**WHAT NEEDS TO BE DONE**
The following data needs to be repeated exactly, with all images excluded.

**DATA EXTRACTS**
★ ★ ★ ★ ★ ★ ★

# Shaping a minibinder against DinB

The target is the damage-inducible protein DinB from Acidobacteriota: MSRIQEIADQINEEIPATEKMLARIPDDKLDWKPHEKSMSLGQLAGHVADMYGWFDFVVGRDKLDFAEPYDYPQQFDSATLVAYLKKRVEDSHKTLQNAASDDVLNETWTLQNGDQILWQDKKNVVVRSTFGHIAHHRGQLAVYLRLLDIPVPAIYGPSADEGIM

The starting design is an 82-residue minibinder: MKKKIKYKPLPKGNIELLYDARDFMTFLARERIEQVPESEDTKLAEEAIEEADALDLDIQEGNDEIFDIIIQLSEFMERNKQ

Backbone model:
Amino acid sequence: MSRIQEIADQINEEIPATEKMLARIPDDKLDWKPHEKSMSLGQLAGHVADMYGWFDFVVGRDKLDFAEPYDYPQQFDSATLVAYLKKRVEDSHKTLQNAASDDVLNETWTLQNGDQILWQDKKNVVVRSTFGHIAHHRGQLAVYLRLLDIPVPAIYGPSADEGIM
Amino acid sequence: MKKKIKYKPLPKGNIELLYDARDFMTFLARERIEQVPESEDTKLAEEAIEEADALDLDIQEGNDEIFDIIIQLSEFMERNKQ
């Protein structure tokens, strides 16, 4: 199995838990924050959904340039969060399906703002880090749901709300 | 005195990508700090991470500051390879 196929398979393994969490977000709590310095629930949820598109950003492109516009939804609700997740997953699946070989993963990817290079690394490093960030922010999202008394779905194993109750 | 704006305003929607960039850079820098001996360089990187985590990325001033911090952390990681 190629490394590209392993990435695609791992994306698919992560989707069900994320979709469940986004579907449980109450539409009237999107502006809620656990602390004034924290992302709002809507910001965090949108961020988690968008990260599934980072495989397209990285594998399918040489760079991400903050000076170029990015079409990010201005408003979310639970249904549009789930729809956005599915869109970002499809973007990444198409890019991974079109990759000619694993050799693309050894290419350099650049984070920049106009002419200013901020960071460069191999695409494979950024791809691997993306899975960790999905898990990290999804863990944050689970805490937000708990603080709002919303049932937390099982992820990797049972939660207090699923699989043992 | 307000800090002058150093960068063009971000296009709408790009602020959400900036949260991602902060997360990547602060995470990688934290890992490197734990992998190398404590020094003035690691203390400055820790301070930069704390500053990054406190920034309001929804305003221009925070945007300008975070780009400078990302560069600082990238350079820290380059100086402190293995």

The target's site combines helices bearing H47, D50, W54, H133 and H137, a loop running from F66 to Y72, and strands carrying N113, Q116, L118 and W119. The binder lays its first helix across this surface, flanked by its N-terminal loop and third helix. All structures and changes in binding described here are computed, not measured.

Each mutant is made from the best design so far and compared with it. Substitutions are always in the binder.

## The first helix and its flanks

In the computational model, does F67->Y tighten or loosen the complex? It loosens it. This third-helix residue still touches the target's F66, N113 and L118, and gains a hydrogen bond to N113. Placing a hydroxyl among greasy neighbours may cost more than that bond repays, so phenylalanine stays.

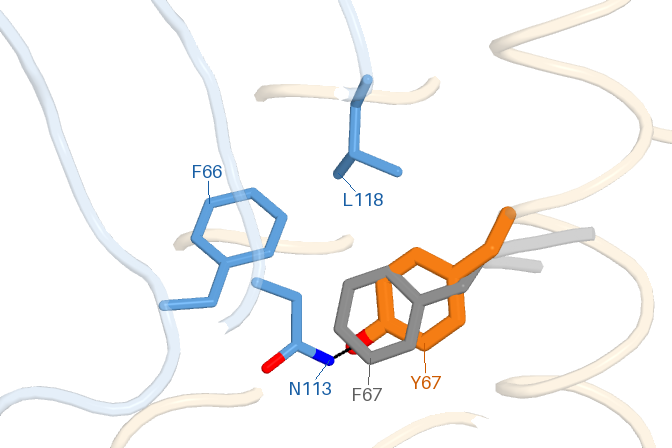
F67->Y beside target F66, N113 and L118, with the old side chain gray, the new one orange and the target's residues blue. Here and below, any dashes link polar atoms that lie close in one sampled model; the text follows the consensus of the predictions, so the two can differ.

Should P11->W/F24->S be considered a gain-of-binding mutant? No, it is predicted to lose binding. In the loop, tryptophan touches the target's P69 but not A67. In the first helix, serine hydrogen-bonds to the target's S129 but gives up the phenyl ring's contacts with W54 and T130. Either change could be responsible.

★ ★ ★ ★ ★ ★ ★

**RESULT FOR THIS TASK**
# Shaping a minibinder against DinB

The target is the damage-inducible protein DinB from Acidobacteriota: MSRIQEIADQINEEIPATEKMLARIPDDKLDWKPHEKSMSLGQLAGHVADMYGWFDFVVGRDKLDFAEPYDYPQQFDSATLVAYLKKRVEDSHKTLQNAASDDVLNETWTLQNGDQILWQDKKNVVVRSTFGHIAHHRGQLAVYLRLLDIPVPAIYGPSADEGIM

The starting design is an 82-residue minibinder: MKKKIKYKPLPKGNIELLYDARDFMTFLARERIEQVPESEDTKLAEEAIEEADALDLDIQEGNDEIFDIIIQLSEFMERNKQ

Backbone model:
Amino acid sequence: MSRIQEIADQINEEIPATEKMLARIPDDKLDWKPHEKSMSLGQLAGHVADMYGWFDFVVGRDKLDFAEPYDYPQQFDSATLVAYLKKRVEDSHKTLQNAASDDVLNETWTLQNGDQILWQDKKNVVVRSTFGHIAHHRGQLAVYLRLLDIPVPAIYGPSADEGIM
Amino acid sequence: MKKKIKYKPLPKGNIELLYDARDFMTFLARERIEQVPESEDTKLAEEAIEEADALDLDIQEGNDEIFDIIIQLSEFMERNKQ
């Protein structure tokens, strides 16, 4: 199995838990924050959904340039969060399906703002880090749901709300 | 005195990508700090991470500051390879 196929398979393994969490977000709590310095629930949820598109950003492109516009939804609700997740997953699946070989993963990817290079690394490093960030922010999202008394779905194993109750 | 704006305003929607960039850079820098001996360089990187985590990325001033911090952390990681 190629490394590209392993990435695609791992994306698919992560989707069900994320979709469940986004579907449980109450539409009237999107502006809620656990602390004034924290992302709002809507910001965090949108961020988690968008990260599934980072495989397209990285594998399918040489760079991400903050000076170029990015079409990010201005408003979310639970249904549009789930729809956005599915869109970002499809973007990444198409890019991974079109990759000619694993050799693309050894290419350099650049984070920049106009002419200013901020960071460069191999695409494979950024791809691997993306899975960790999905898990990290999804863990944050689970805490937000708990603080709002919303049932937390099982992820990797049972939660207090699923699989043992 | 307000800090002058150093960068063009971000296009709408790009602020959400900036949260991602902060997360990547602060995470990688934290890992490197734990992998190398404590020094003035690691203390400055820790301070930069704390500053990054406190920034309001929804305003221009925070945007300008975070780009400078990302560069600082990238350079820290380059100086402190293995």

The target's site combines helices bearing H47, D50, W54, H133 and H137, a loop running from F66 to Y72, and strands carrying N113, Q116, L118 and W119. The binder lays its first helix across this surface, flanked by its N-terminal loop and third helix. All structures and changes in binding described here are computed, not measured.

Each mutant is made from the best design so far and compared with it. Substitutions are always in the binder.

## The first helix and its flanks

In the computational model, does F67->Y tighten or loosen the complex? It loosens it. This third-helix residue still touches the target's F66, N113 and L118, and gains a hydrogen bond to N113. Placing a hydroxyl among greasy neighbours may cost more than that bond repays, so phenylalanine stays.

F67->Y beside target F66, N113 and L118, with the old side chain gray, the new one orange and the target's residues blue. Here and below, any dashes link polar atoms that lie close in one sampled model; the text follows the consensus of the predictions, so the two can differ.

Should P11->W/F24->S be considered a gain-of-binding mutant? No, it is predicted to lose binding. In the loop, tryptophan touches the target's P69 but not A67. In the first helix, serine hydrogen-bonds to the target's S129 but gives up the phenyl ring's contacts with W54 and T130. Either change could be responsible.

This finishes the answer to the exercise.